The first was a public comment made by Israeli President Reuven Rivlin on the nature of the peace process. President Rivlin’s new position is that wholesale annexation of the West Bank and the transfer of all people within it to Israeli citizenship is preferable to the piecemeal annexation of settlements built on land taken from private Palestinian citizens. In making this statement, the one state solution idea has been officially re-introduced into the Israeli mainstream political discourse.
The other development was the outcome of today’s conference between President Trump and Prime Minster Netanyahu. At the conclusion of their meeting President Trump asked the Prime Minster to hold off on building new settlements, at least on a short-term basis. President Trump also stated that the administration will not predicate its policy on the two state solution – if that pathway is not working for the two parties to the peace agreement.
At the same conference, Prime Minster Netanyahu said that peace would invariable include Israeli control of security “over the entire area west of the Jordan river”, in other words – the whole West Bank. Out of all of this then, it is tempting to conclude that Israel is going to shoot for the one state solution. However, there was little mention of the following:
- The concept of defining ‘what works for the parties’ is a seriously difficult one to untangle: the Israeli position is regularly hijacked by special interest groups; while the Palestinian position has been variously controlled by decision-makers in Jordan, the Arab League, and the PLO (while it was a terrorist organization, rather than a political one), amongst others.
- Palestine is already is state, unless it is formally adjudged by the Security Council to be non-self-governing territory. Under no scenario would the full, unilateral annexation of all territory within the West Bank be remotely legal under international law.

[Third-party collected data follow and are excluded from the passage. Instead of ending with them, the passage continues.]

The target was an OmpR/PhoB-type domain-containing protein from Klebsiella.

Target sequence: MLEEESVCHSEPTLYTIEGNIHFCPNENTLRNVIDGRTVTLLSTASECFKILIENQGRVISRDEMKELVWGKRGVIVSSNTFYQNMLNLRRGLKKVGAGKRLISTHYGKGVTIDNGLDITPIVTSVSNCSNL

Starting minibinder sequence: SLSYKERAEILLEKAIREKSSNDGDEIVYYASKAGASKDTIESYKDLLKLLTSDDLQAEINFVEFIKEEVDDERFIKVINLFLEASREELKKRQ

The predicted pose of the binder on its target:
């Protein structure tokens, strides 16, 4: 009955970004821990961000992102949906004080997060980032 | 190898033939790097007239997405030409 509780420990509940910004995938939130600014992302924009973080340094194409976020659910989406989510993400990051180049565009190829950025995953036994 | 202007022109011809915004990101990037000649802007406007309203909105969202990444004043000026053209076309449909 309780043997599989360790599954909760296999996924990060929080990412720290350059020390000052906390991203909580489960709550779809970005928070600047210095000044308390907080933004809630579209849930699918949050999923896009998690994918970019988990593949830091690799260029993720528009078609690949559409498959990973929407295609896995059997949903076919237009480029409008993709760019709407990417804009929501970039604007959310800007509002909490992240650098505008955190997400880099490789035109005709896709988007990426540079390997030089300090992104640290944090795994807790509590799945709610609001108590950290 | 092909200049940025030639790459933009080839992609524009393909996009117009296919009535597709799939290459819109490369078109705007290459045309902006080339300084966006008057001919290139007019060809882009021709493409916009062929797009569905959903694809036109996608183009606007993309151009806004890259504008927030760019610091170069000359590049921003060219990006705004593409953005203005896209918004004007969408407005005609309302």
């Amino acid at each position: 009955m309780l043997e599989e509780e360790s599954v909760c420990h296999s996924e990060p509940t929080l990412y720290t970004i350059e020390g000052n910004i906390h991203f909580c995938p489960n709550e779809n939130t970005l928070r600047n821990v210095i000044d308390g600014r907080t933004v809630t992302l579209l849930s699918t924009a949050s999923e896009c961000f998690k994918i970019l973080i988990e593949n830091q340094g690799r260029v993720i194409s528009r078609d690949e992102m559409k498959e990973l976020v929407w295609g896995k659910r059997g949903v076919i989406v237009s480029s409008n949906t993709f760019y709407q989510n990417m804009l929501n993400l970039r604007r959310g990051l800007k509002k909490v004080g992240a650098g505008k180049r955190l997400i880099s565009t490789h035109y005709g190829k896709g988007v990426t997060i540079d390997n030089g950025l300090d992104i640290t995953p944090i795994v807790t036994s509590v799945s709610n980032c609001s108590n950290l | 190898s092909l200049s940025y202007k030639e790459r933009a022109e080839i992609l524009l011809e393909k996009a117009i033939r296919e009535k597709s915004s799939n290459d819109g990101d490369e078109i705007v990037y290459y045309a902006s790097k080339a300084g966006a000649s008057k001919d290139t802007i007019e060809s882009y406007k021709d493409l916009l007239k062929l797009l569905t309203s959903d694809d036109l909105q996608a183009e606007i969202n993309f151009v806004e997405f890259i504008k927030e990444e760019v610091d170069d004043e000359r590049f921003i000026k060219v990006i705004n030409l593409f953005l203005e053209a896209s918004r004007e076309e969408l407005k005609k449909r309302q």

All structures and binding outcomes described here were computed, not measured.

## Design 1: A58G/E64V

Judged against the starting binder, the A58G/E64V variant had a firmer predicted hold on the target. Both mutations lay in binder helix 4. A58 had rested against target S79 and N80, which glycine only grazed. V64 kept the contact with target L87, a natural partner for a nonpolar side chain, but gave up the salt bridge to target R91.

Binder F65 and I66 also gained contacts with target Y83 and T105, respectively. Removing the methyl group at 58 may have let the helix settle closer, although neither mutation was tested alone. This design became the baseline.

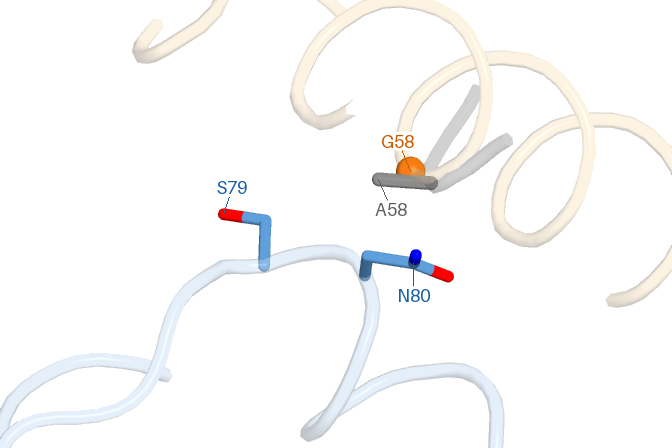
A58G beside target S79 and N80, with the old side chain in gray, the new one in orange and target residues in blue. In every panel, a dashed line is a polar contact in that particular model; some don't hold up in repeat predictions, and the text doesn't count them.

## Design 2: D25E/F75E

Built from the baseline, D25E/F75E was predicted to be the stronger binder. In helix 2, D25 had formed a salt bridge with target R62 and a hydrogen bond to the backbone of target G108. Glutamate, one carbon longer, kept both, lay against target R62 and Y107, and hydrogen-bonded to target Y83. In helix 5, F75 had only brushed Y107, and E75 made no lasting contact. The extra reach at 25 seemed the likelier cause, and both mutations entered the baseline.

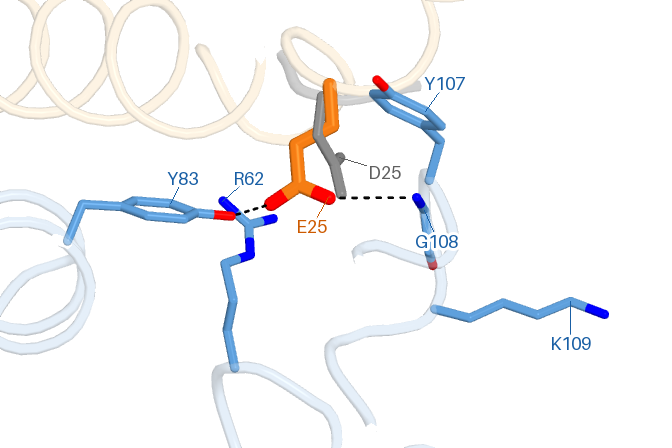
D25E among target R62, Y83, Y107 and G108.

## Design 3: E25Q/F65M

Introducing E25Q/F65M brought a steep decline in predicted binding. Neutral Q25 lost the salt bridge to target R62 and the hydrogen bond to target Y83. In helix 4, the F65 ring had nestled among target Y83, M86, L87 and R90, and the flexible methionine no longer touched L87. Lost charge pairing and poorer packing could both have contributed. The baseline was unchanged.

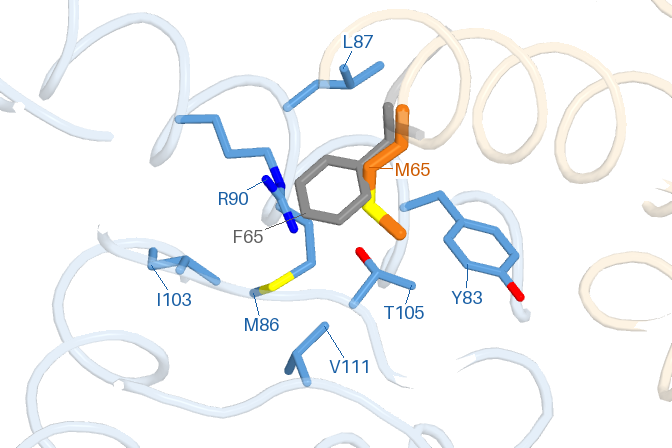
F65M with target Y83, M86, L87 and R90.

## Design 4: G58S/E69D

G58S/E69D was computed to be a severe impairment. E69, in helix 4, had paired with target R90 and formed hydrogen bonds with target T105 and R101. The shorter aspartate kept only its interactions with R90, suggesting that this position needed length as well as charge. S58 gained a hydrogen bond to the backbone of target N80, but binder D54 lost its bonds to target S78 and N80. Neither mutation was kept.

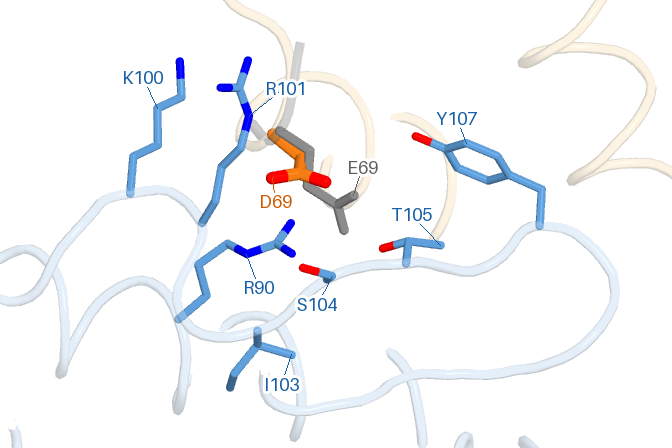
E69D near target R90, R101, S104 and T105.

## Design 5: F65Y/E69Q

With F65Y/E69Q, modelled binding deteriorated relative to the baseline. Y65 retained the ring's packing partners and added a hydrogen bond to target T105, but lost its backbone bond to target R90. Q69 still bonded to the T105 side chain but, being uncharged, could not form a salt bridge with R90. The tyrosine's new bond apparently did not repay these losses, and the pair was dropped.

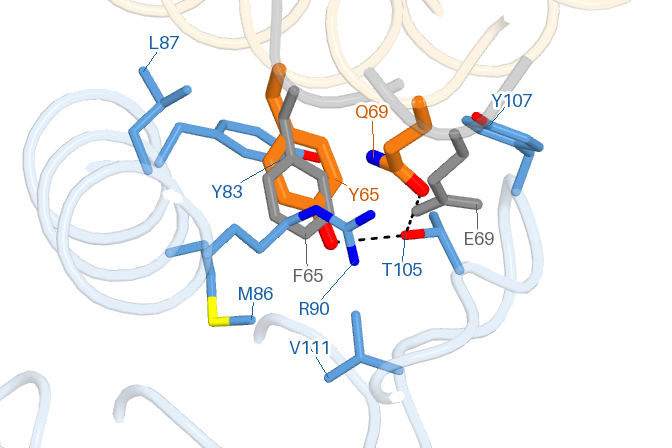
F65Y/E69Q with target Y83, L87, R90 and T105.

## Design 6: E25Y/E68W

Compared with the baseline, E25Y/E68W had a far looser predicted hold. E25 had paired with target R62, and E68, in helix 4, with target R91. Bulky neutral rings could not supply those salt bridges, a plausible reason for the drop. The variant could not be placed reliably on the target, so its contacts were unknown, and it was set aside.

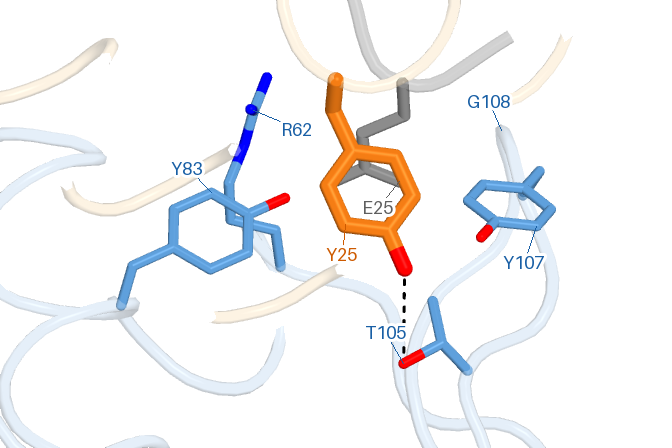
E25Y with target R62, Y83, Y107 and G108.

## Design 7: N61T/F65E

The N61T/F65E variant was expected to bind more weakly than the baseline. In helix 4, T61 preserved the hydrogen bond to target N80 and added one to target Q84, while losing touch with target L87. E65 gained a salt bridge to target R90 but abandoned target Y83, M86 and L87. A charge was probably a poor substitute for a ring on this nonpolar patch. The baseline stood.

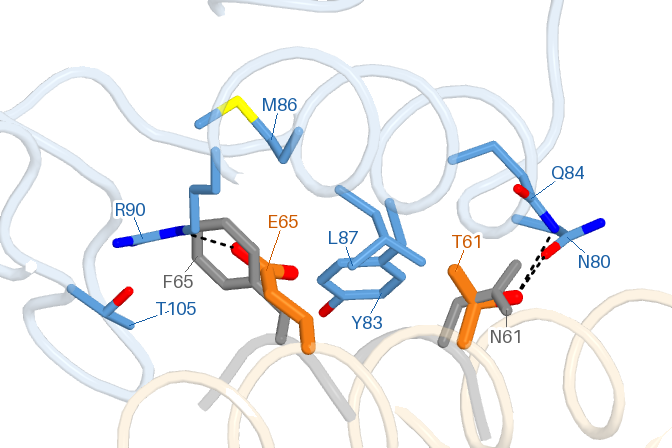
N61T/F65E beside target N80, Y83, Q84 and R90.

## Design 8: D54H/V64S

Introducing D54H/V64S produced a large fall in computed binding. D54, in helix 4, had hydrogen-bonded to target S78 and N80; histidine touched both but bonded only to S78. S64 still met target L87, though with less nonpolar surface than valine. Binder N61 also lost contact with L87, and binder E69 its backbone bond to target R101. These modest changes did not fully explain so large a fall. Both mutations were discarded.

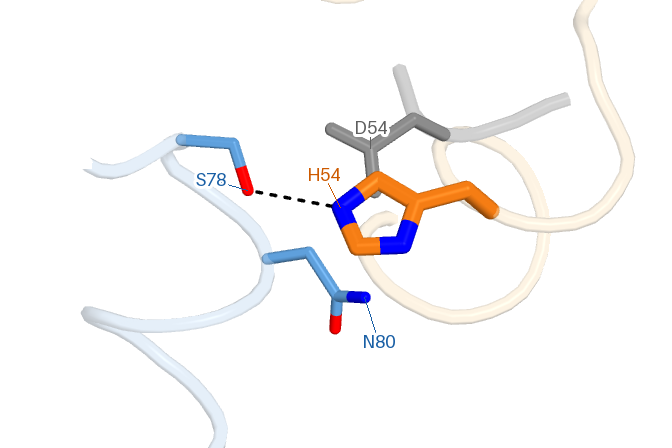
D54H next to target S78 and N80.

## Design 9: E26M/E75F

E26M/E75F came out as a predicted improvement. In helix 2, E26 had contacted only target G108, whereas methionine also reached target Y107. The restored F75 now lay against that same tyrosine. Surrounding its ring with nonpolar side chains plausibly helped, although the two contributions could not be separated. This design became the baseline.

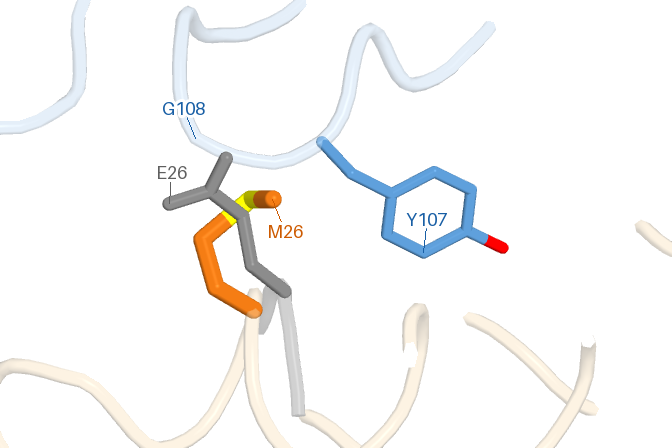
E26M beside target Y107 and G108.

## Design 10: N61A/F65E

To that end, there may well be no tangible, short-term change, other than a short holdup to the settlement building. However, there are two points which are worth keeping in mind. The first is that the seed of an idea of Israeli citizenship has now been sown in the minds of the West Bank Palestinians. This is a seed that will almost certainly be instantly rejected. That being said, for West Bank Palestinians, the idea of equal rights before the law, full civic participation, social security, education, and relatively unhindered travel, may present a more interesting idea over time.
The second factor is that despite all the positive noises from the American administration towards Israel, the way that the policy-defining narrative is presented is largely un-implementable. For example, a slightly closer look reveals that moving the embassy to Jerusalem remains a work in progress. The two state solution can also be dropped as an idea ‘if it doesn’t work for the parties’, but it doesn’t mean that the one state solution is going to be pushed either. At the same time, with this new approach President Trump might be able to achieve what President Obama was not – a halt on settlement construction.
The statements from President Trump may seem overwhelming given their contrast with the guarded statements from the previous administration; however, they are forming an observable tactic – providing gentle pressure where results can be best achieved: Israel. Despite overwhelming international goodwill to the Palestinians, the fact of the matter is that on the ground (where it matters most) the Israelis hold nearly all the cards. To that end, it is a business-like approach, and may hold out the prospect of being able to put together some form of agreement. Perhaps there is a ‘third way’ of approaching the peace process after all.